至诘其所从出入,则首以月椿无科名,循例措置为辞。甚者奸赃之吏,又并缘掊克,以济其私,预於簿书之,阴为抵谰之计。有司熟视,不可稽考,其设有能自植立,整齐纪纲者,则往往窘於调度,拘率牵制,困不得逞。其豪宗大姓,因得持是数者,挟持官吏,以渔猎细民。流弊万端,不可殚述,其原则始於月椿太重而已。臣不胜愤懑,因尽考诸县月椿出纳之数,及其初科降之目,与夫先後因革之制观之。其始缘江、淮用兵,供亿数万,朝廷深恐一时乏事,遂令本路计月椿办大军钱物,而月椿之名始立。

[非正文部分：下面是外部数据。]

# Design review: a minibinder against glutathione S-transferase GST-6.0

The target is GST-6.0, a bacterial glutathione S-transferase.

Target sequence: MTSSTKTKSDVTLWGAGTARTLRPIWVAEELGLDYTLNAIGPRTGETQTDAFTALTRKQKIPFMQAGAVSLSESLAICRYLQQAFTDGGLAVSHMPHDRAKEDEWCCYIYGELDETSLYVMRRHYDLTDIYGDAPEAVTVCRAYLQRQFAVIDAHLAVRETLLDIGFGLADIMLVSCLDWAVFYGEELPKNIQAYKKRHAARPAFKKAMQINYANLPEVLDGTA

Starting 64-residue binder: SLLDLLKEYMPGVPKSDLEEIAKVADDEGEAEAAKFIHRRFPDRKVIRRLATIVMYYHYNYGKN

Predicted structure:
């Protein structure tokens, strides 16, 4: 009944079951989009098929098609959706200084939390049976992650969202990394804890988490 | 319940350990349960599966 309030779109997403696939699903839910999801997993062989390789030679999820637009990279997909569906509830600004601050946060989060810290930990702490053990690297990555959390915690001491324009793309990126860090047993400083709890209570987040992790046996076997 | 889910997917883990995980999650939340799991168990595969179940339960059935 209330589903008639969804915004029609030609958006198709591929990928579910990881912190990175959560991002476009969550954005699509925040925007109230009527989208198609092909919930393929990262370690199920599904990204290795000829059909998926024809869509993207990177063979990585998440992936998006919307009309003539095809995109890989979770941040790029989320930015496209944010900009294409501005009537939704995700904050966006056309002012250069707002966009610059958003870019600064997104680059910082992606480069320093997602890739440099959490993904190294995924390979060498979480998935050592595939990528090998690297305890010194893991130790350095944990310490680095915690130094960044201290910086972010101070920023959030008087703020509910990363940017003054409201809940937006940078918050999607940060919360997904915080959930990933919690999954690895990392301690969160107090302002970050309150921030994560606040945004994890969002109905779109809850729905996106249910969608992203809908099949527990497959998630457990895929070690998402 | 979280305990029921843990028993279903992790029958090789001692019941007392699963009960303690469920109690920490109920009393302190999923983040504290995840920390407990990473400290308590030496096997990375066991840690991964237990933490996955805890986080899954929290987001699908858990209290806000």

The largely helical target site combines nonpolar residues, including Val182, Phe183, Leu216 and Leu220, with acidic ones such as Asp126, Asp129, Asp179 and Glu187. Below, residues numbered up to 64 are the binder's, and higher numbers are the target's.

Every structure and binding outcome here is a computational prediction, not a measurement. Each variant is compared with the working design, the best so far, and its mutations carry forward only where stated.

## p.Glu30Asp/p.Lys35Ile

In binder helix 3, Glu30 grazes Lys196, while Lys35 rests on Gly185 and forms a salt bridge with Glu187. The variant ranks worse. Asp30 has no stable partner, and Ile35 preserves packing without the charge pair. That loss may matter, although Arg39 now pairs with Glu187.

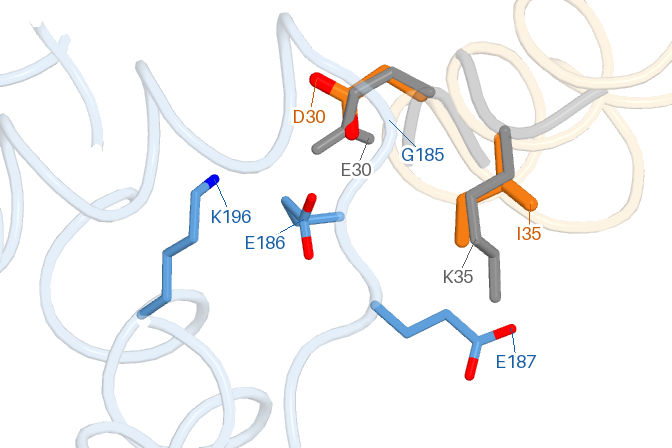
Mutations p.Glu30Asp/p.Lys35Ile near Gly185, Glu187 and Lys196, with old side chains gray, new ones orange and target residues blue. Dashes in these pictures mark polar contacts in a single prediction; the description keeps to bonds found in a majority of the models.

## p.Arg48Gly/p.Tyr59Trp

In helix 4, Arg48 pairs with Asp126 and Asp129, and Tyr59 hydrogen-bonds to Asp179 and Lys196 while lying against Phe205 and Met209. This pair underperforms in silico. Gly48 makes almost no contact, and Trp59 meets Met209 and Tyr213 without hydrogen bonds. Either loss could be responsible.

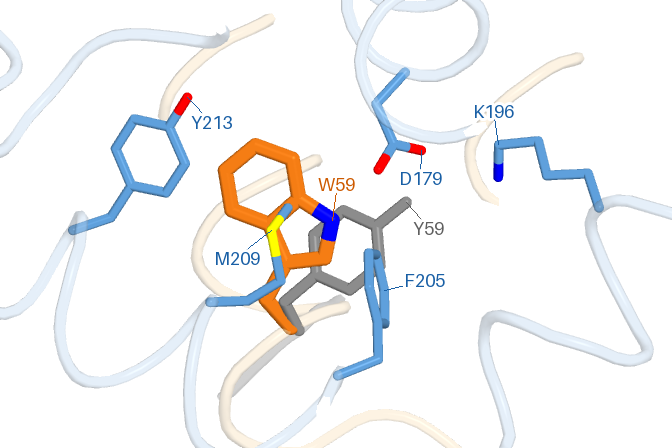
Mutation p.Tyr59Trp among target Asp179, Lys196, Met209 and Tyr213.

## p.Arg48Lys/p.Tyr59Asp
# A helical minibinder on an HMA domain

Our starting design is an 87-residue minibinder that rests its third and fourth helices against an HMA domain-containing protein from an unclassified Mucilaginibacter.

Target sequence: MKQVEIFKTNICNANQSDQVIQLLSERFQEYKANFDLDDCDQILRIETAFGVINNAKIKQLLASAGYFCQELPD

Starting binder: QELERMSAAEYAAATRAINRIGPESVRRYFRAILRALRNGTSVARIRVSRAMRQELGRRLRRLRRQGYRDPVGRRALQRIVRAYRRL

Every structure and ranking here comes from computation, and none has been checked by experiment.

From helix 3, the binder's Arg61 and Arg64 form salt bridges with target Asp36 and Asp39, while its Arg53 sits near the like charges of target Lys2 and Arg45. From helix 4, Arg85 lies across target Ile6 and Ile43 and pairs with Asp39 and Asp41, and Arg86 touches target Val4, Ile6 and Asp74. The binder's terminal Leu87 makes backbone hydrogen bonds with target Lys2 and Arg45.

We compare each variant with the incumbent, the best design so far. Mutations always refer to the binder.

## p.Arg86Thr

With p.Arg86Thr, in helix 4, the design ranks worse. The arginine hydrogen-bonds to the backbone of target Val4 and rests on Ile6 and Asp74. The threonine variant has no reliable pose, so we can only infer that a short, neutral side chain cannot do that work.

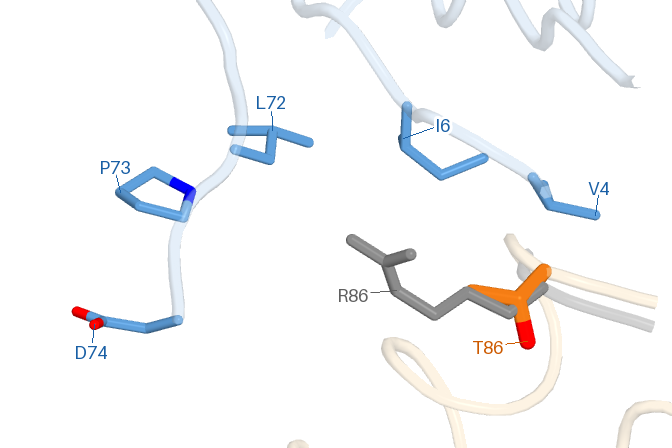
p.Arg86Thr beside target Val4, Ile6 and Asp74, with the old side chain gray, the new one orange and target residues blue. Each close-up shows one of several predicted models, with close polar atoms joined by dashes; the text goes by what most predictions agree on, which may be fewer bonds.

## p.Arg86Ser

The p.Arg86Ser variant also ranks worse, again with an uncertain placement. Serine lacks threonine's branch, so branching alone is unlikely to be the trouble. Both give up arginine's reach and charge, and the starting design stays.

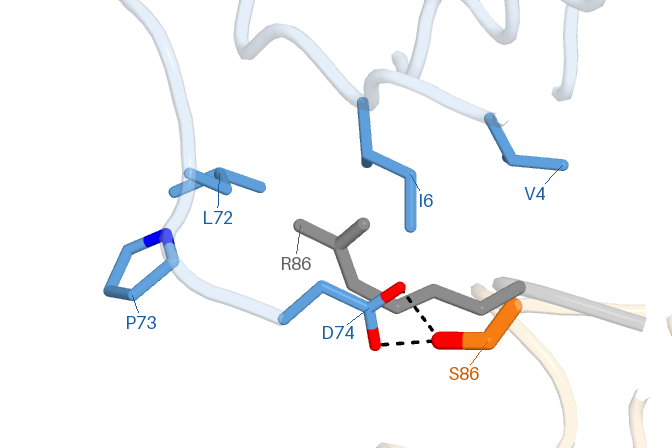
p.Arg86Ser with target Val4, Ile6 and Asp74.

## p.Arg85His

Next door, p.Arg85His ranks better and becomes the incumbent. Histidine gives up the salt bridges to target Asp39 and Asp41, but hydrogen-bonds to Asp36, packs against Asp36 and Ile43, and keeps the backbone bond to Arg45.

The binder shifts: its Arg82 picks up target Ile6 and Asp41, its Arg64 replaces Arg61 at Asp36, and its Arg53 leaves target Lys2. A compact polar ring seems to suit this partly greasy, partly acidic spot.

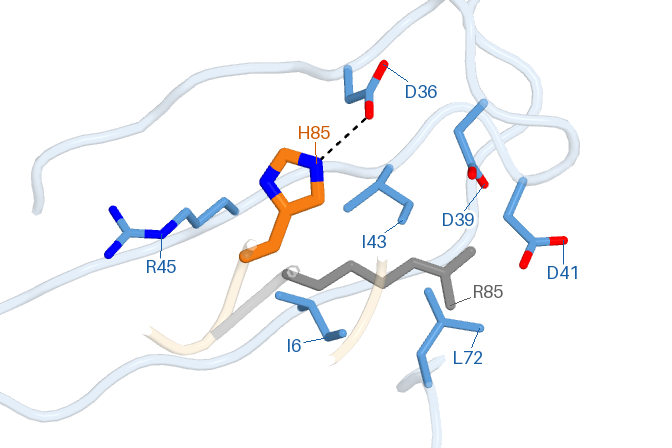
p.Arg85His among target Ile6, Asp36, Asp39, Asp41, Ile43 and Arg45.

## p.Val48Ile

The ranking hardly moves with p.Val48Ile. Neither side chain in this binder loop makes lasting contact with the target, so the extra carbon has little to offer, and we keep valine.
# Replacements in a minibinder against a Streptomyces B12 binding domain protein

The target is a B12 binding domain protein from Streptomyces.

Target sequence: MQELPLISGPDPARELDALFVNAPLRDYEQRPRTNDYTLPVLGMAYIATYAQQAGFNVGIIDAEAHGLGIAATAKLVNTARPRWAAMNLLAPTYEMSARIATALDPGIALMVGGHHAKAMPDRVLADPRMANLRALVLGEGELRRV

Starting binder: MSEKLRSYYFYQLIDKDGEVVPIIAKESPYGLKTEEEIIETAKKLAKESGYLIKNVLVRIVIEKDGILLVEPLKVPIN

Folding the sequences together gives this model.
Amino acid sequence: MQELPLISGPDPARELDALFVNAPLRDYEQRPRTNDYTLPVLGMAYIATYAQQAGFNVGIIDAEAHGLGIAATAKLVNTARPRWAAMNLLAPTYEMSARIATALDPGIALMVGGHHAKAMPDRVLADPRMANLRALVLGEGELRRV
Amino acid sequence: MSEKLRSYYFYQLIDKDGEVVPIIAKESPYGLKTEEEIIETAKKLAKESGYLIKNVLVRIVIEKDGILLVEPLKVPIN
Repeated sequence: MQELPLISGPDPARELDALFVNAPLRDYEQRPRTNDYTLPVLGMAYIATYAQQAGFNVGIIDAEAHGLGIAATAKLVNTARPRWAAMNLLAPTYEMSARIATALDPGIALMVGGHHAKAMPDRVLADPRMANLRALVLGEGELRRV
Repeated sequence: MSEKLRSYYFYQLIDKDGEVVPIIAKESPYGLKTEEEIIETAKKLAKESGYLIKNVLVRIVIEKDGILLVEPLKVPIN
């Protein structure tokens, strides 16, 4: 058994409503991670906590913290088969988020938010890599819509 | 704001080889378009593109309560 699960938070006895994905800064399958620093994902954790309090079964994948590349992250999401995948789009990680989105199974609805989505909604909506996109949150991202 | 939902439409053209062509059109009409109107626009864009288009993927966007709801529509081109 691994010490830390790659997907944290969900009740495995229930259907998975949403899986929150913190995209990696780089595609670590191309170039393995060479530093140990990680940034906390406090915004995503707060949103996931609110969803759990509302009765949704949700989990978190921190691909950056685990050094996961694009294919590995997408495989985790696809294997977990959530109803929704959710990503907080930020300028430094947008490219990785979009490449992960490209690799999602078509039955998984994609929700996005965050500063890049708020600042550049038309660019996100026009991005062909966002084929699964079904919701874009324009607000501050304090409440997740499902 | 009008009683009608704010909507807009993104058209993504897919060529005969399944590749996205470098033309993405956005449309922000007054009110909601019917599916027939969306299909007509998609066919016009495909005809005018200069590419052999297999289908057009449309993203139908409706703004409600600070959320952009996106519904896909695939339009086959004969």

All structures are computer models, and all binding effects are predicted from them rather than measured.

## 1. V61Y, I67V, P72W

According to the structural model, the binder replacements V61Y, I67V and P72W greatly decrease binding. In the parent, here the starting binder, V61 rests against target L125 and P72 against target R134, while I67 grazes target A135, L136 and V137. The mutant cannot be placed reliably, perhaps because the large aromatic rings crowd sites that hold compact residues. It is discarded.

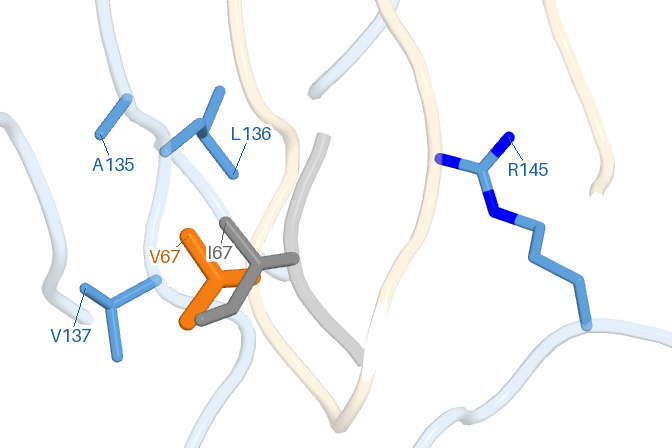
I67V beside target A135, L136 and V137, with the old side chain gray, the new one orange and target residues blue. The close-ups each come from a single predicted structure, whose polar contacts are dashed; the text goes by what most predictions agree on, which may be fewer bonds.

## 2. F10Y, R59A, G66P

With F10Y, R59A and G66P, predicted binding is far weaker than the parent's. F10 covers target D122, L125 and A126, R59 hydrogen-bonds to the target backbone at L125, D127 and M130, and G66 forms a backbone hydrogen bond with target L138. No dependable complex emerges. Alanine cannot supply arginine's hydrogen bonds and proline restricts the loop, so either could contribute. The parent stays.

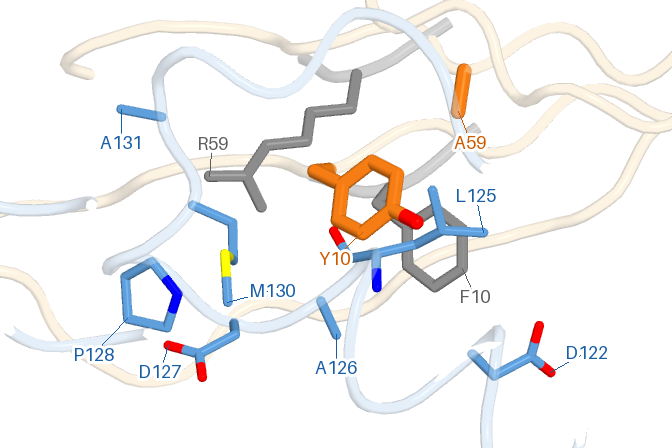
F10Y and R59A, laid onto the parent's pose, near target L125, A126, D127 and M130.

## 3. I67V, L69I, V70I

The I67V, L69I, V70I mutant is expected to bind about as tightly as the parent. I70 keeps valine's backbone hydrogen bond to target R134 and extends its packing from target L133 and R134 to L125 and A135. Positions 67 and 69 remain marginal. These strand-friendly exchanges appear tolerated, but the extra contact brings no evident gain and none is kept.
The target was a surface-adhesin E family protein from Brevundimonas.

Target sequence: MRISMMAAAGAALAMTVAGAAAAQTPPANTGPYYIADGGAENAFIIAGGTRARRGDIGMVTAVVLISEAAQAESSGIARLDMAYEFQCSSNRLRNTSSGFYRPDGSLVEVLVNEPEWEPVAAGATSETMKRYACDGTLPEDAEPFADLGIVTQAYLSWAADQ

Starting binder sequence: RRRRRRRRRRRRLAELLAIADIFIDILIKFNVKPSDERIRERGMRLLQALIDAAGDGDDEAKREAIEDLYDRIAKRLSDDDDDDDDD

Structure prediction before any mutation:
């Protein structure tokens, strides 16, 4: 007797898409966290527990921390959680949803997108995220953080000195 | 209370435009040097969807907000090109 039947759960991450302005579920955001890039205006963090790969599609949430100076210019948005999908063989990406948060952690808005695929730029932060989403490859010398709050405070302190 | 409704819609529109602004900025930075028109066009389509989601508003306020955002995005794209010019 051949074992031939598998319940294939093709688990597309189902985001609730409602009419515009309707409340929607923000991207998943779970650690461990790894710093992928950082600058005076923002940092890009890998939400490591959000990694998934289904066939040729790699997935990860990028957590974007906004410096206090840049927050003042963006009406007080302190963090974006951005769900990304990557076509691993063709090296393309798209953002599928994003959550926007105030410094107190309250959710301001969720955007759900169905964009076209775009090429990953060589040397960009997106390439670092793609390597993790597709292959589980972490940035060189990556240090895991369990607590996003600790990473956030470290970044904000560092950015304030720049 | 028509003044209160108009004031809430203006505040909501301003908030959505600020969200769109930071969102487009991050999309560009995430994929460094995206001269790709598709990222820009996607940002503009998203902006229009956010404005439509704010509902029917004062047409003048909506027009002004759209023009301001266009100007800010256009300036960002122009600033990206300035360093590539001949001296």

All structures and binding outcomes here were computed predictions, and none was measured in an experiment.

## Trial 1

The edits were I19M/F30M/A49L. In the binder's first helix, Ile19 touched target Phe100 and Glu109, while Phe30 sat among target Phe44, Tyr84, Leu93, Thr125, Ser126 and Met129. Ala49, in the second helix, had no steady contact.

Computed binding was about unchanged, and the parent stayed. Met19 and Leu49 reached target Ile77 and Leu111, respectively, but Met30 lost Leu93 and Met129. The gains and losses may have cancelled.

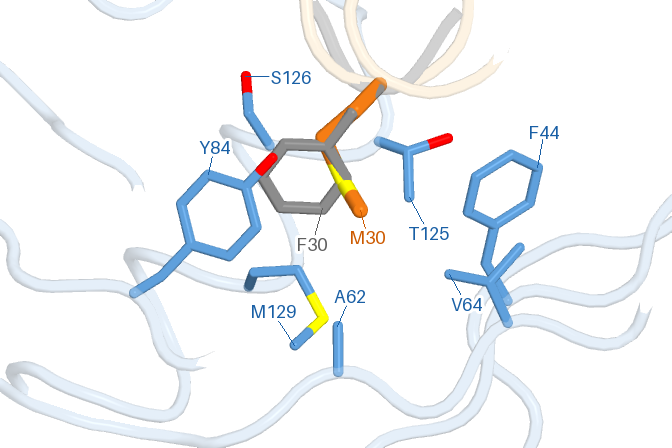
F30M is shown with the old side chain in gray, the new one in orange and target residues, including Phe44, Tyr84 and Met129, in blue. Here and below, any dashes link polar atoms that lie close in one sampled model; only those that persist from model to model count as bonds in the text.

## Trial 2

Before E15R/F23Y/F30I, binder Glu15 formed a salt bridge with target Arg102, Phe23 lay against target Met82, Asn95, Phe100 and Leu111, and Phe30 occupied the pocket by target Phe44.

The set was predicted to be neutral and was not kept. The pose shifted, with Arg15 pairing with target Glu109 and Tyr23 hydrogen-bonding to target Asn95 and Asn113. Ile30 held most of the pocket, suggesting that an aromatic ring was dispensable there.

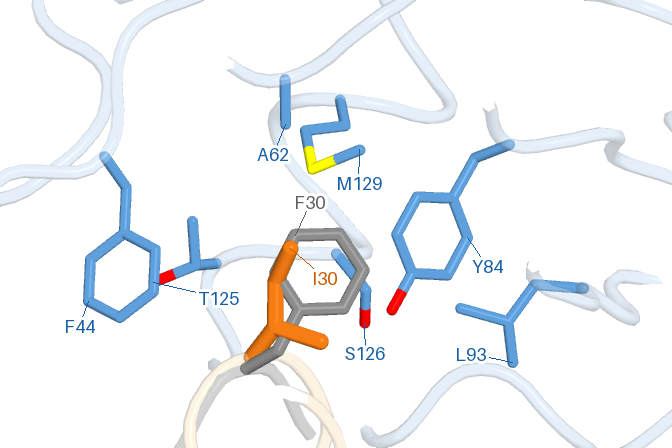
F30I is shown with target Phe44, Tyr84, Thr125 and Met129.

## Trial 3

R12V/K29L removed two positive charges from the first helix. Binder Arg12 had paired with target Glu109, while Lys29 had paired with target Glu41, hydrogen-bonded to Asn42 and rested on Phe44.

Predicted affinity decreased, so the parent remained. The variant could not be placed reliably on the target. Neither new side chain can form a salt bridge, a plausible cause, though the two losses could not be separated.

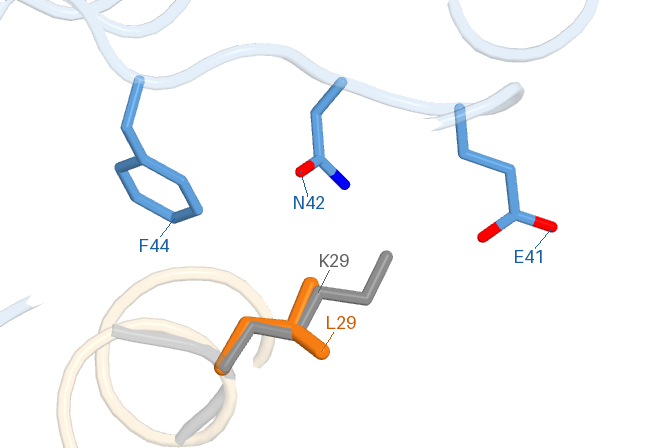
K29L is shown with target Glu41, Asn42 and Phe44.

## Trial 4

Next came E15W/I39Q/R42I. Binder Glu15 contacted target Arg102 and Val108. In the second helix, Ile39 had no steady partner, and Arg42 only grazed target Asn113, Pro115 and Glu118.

然其时降到旁通式内,犹许先取无额经制钱;不足,方取上供钱;又不足,则取诸司封椿钱。其後又增置赡军七分酒息钱,其馀不以有无拘碍钱物,皆许移用,甚至急阙,则朝廷亦时支降茶引、度牒之类以济之。是时兵火之初,所在皆有馀积,公私未告病也。今诸司封椿固不得用,而无额经制钱州县皆有定额,不尽分隶月椿,此外所存名目,惟上供钱及七分酒息钱二种而已,其馀盖尽以取足於州县也。
况夫比年以来,州县用度日广,财赋日蹙,所以予之者岁益加少(谓如州县科拨二税与州县赡用之类),而取之者岁益加多(谓如增收头子钱、勘合钱、闰月坊场钱之类),非作法以取诸民,则何以哉!臣尝略计本路月椿之数,每岁为缗钱七十万,而格外所入者半之,虽其亦有傅致文法者,大抵法外之敛,什尝三四也。今朝廷纵未能大有蠲除,以尽扫宿弊,臣谓宜令有司择其最重者稍赈恤之。”
板帐钱亦军兴後所创。嘉定十六年正月五日,两浙运判耿秉言:“二浙近在日边,疾苦易於上闻,固宜州县之,雍容为政。今百里之寄,铨曹见缺,至无人愿就,是安可不思所以救之。盖今县邑之所苦者,不过板帐钱额太重耳!额重而收趁不及,计无所出,则非法妄取。以纳斛斗则增收耗剩,交钱帛则多收糜费。幸富人之犯法而重其罚,恣胥吏之受赃而课其入。索到盗贼,不还失主;检校财产,不及其卑幼。亡僧、绝户,不候实而拘籍入官;逃产、废田,不与销豁而逼勒填纳。
远债之难索者,豪民献於官,则追催甚於正税;私纳之为罚者,仇家讼於县,则监纳过於赃钱。赊酒不至於公吏,而抑配及保正、户长。检税不止於商旅,而苛细及於盘合,奁具。今年之税赋已足,而预借於明年;田产之交易未成,而探契以寄纳其他。如罚酒、科醋、卖纸、税酱、下拳钱之类,殆不可以遍举,亦不能遍知,无非违法。州郡利其能办财赋,佯若不闻,一且告发,则邑宰坐罪而去,後人继之未免循复前例。